Iranian film director and screenwriter

Rakhshān Banietemad (رخشان بنی‌اعتماد; born April 3, 1954, in Tehran, Iran) is an Iranian film director and screenwriter. She is often referred to as the "First Lady of Iranian Cinema" due to her prominent role in the country's film industry and her ability to merge political themes with personal and family narratives in her work. Banietemad is known for exploring societal issues through characters, who often represent various segments of Iranian society.

Her films often address a wide range of issues such as: the evolving roles of women, poverty, war, domestic abuse, social mobility, and balancing a portrayal of harsh realities with a sense of hope for change.

Banietemad's films frequently focus on women, with characters such as Tooba (Golab Adineh), Nobar (Fatemah Motamed-Aria), and Sara (Baran Kosari) representing different facets of women's experiences in Iran. These characters are often revisited and reinterpreted over time, reflecting the changes in Iranian society and culture.
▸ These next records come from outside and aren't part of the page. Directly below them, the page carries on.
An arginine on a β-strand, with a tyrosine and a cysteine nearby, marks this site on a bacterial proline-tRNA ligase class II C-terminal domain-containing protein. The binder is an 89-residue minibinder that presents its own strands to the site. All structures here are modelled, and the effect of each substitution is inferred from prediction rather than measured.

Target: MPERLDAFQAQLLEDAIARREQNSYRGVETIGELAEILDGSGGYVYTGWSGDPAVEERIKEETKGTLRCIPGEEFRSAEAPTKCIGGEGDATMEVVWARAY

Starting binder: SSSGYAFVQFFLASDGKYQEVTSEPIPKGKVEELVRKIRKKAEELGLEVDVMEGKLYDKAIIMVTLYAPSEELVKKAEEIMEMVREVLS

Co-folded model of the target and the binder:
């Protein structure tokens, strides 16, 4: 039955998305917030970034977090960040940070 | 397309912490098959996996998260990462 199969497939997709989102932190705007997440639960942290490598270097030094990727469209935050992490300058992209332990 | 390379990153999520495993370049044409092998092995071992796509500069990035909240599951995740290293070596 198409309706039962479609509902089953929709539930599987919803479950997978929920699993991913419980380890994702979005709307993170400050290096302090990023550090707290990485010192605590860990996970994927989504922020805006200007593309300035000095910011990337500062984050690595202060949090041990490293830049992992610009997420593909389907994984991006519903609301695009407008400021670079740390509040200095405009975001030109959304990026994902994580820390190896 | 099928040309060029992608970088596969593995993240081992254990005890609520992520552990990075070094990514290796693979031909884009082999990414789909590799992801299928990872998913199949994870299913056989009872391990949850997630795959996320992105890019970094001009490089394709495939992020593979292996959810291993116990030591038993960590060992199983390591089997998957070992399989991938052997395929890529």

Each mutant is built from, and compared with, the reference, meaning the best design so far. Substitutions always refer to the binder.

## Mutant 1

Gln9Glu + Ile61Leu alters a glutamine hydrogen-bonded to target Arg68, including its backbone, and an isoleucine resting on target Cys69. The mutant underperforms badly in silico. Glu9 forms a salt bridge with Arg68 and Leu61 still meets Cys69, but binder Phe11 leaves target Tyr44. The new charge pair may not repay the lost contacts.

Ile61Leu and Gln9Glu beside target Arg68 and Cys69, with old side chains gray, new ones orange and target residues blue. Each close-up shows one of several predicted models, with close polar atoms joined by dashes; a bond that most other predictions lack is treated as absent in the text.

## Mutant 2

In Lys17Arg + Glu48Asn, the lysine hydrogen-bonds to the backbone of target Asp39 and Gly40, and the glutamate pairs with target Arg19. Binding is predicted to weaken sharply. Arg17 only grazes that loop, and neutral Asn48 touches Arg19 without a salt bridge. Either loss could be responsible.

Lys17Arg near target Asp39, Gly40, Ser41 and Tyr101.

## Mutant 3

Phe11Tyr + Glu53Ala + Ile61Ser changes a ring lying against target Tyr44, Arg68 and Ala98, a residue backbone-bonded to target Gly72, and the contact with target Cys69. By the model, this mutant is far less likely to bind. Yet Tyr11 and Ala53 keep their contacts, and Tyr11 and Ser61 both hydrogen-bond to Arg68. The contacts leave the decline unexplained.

Her 2002 film OurTimes (Ruz-egar-e ma) became the first documentary to be released in theaters in Iran.

==Early life and education==
Rakhshan Banietemad was born in Tehran, Iran, on April 3, 1954, into a middle-class family. Although her parents encouraged her to pursue a career in teaching, she demonstrated an interest in film from a young age. As a teenager, she decided to study film, and earned a Bachelor of Arts in film studies from the Dramatic Arts University in Tehran. Initially, Banietemad had planned to study architecture. Just before entering university, she took an exam for an intensive stage assistance course by the School of Television and Cinema, and was one of the 20 students accepted. She studied both architecture and stage assistance, but the following year, she took the national exam for the faculty of dramatic arts and chose to focus on film directing.

==Career==
=== 1970s and 1980s ===
In 1973, after completing her degree, Banietemad began working as a script supervisor for the Iranian television network IRIB (Islamic Republic of Iran Broadcasting). Later, in 1980, she directed television documentary features. Her films are steeped in Iran's social and economic context.
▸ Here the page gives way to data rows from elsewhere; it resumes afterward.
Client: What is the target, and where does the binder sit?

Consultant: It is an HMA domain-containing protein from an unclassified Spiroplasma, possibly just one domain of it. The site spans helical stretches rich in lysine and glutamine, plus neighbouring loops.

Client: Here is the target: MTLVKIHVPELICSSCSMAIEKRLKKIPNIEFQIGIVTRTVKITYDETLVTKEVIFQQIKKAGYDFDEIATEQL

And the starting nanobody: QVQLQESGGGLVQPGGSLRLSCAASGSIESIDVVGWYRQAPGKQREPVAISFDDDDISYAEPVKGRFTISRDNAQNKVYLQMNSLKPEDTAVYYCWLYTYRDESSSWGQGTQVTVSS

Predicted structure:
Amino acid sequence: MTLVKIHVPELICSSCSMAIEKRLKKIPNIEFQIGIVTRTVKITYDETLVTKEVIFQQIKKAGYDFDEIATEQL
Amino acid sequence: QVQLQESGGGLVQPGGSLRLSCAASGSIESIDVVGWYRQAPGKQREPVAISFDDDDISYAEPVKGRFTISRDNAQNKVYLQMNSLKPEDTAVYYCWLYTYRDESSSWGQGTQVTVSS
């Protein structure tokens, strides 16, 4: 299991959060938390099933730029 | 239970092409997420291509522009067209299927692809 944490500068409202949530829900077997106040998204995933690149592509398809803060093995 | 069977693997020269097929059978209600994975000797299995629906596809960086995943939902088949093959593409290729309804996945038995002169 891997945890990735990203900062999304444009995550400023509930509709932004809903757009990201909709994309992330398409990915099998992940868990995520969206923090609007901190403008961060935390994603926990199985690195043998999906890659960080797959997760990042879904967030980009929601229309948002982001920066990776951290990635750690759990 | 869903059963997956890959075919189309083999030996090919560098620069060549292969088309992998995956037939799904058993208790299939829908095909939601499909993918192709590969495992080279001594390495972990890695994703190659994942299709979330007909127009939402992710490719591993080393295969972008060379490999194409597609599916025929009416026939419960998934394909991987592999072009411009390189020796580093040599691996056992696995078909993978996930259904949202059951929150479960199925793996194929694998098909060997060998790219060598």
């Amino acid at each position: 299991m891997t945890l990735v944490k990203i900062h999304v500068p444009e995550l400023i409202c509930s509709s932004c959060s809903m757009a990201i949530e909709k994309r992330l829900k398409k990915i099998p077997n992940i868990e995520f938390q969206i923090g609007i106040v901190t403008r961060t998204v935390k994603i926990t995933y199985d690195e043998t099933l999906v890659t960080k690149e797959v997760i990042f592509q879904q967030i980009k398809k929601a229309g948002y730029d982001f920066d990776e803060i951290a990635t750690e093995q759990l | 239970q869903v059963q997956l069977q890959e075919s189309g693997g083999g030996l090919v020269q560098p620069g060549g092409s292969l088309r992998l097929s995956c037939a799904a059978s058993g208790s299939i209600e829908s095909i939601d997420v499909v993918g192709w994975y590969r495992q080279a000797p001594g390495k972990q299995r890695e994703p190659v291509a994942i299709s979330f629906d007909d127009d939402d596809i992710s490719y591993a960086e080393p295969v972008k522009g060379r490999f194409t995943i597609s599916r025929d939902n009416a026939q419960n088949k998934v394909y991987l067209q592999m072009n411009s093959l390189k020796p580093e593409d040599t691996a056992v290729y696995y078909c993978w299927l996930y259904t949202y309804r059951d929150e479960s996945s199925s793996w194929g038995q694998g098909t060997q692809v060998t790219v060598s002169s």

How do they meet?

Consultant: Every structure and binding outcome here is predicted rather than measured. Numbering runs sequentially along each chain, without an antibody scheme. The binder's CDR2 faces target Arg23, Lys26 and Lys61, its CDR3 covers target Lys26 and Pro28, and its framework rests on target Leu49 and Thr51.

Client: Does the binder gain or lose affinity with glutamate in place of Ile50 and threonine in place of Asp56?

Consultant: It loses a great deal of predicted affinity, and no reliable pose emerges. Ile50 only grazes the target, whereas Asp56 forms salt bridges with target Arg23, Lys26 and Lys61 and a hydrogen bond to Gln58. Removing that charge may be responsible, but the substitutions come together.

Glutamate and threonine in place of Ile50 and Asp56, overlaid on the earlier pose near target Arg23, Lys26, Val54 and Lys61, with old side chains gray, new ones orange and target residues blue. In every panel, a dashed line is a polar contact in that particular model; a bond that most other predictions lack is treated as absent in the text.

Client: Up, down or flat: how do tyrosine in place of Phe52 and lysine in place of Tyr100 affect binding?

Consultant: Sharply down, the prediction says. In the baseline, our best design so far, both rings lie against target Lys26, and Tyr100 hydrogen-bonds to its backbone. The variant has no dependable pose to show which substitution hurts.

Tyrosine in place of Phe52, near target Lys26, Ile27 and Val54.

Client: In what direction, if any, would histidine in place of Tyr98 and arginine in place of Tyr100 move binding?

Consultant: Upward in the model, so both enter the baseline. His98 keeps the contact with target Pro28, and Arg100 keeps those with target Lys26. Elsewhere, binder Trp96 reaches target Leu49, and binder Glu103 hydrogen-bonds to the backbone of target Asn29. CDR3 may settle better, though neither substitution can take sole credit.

In 1981, Banietemad began working in cinema as a script supervisor on films such as The Liegemen and Chrysanthemum. She directed her first feature film Off the Limits in 1987. She followed this up Canary Yellow in 1988.
=== 1990s and 2000s ===
She earned critical and popular acclaim in 1991 with Nargess. She received the Best Director Award from the Fajr Film Festival, marking the first time in the history of the festival that a woman was awarded this prize.
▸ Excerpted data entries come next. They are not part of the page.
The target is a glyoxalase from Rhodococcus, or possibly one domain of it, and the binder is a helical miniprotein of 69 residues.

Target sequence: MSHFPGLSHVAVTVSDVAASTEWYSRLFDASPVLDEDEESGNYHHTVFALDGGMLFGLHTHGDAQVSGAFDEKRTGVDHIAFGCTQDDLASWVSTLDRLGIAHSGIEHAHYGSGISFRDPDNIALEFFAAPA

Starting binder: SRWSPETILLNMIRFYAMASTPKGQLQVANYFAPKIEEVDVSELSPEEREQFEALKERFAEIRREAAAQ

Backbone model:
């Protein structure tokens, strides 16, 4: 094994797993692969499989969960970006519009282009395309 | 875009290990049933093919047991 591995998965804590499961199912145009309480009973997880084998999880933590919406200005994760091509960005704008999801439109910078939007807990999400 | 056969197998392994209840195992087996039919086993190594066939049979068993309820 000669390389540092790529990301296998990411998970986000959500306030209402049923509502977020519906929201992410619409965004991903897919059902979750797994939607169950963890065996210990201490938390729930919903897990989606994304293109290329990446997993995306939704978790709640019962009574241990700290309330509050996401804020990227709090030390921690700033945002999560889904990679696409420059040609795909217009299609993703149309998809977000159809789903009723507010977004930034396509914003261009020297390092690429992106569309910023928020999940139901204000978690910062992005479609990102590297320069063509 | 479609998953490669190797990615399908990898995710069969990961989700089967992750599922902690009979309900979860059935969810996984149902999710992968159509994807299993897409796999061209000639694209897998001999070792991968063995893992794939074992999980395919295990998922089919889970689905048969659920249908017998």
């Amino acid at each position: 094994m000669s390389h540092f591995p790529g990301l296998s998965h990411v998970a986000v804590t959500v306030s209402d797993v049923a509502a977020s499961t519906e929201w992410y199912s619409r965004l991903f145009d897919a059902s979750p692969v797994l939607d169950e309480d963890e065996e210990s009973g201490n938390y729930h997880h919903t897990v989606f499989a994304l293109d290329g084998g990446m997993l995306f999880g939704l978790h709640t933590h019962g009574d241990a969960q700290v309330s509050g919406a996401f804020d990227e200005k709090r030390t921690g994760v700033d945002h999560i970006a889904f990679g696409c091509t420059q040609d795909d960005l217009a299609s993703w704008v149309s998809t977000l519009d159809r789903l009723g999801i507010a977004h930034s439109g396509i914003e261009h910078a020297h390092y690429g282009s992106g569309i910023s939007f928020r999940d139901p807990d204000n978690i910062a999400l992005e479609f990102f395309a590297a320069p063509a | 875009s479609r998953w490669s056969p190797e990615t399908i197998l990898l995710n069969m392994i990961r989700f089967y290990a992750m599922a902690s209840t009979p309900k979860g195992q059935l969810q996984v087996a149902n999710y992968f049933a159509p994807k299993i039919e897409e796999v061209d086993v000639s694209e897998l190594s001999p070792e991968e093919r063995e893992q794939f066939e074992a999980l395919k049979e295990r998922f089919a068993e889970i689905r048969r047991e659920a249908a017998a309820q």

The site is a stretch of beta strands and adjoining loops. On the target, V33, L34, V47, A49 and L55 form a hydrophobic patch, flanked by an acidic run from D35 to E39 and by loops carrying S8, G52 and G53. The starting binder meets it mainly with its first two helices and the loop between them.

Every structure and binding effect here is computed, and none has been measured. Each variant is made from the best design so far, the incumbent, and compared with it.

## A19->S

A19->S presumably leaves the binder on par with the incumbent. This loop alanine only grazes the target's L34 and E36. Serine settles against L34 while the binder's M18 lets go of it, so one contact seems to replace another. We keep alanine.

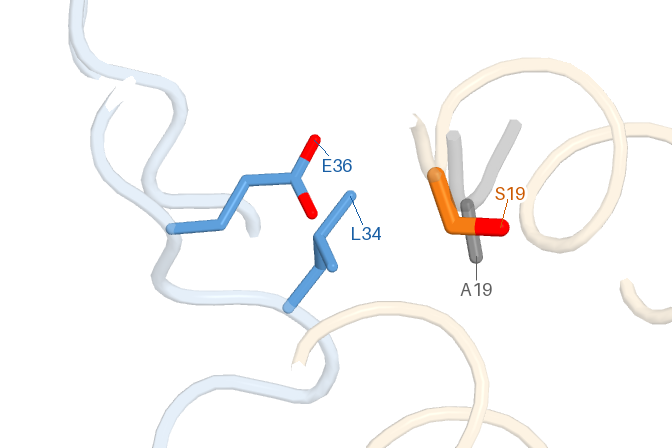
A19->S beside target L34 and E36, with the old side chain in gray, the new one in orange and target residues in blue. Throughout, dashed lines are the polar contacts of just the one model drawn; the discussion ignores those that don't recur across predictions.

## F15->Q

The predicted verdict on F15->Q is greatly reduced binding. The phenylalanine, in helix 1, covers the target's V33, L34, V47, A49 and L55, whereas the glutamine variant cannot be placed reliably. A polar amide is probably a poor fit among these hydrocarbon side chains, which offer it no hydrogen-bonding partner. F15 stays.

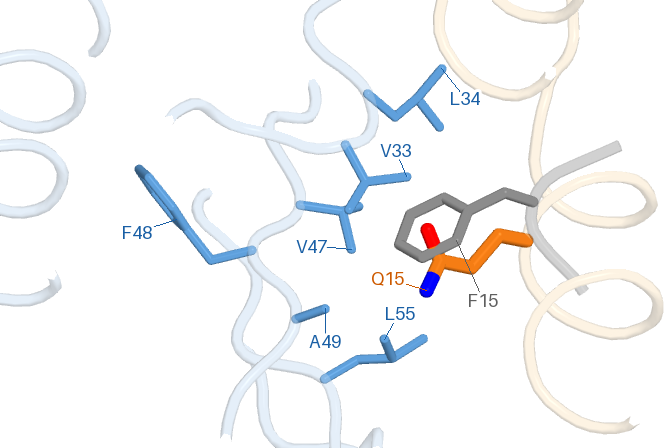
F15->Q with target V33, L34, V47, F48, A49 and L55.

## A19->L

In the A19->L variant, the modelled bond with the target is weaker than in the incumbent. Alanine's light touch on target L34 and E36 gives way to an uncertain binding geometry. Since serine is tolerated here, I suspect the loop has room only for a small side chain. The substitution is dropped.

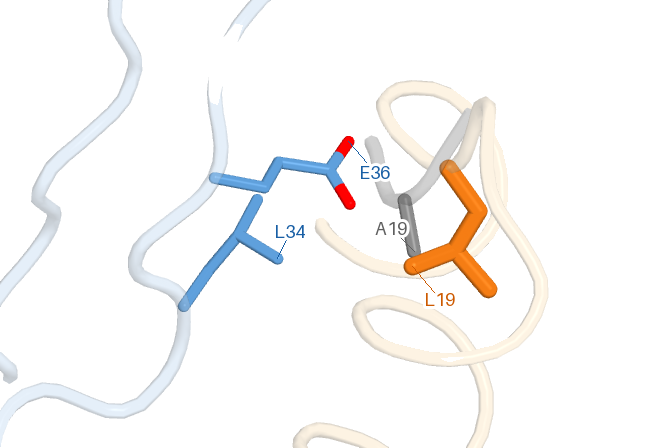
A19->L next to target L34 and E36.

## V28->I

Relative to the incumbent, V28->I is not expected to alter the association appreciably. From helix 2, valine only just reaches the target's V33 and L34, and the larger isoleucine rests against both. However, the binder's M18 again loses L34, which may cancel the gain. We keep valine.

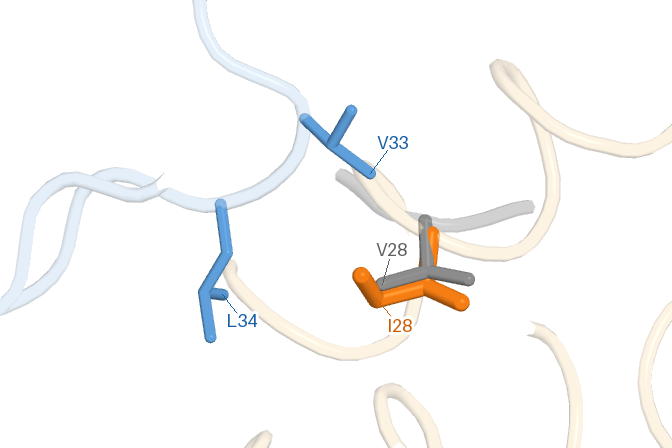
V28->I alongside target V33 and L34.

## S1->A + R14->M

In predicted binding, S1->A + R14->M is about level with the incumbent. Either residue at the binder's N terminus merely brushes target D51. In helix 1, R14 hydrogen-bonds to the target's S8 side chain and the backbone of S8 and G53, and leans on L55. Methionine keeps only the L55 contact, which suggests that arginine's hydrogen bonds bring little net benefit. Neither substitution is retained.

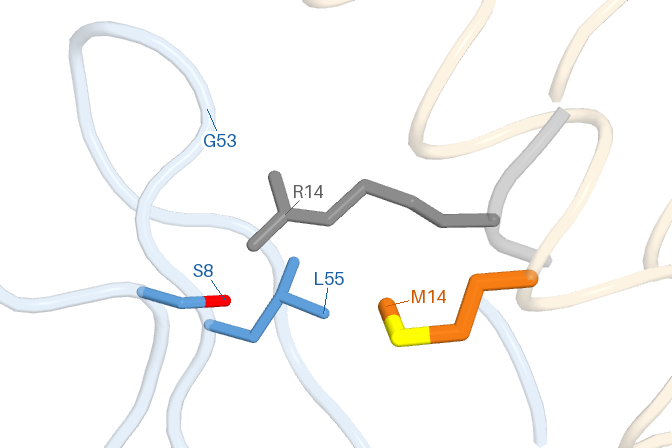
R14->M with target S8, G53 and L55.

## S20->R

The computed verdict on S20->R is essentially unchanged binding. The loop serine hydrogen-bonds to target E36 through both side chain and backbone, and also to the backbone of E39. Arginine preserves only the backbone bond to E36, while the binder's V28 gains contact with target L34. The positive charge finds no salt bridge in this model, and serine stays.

Since then, she has received numerous awards for her films, including a Bronze Leopard Award for The Blue-Veiled at the 1995 Locarno Film Festival and, in 2001, won the Best Foreign Language Film Award and the Audience Award at the 2001 Turin Film Festival for Under the Skin of the City (2001).

With her 2002 documentary film Our Times, Banietemad became the first female filmmaker to explicitly confront the Iran-Iraq war, placing her in an important role in Iranian film history. This was also the first documentary ever to be shown in Iranian movie theaters and was also shown in prominent film festivals such as IDFA and Sundance Film Festival. The film was also broadcast on the Franco-German network ARTE. She is considered a political film maker whose films to walk right up to the line of what Iranian censorship codes allow.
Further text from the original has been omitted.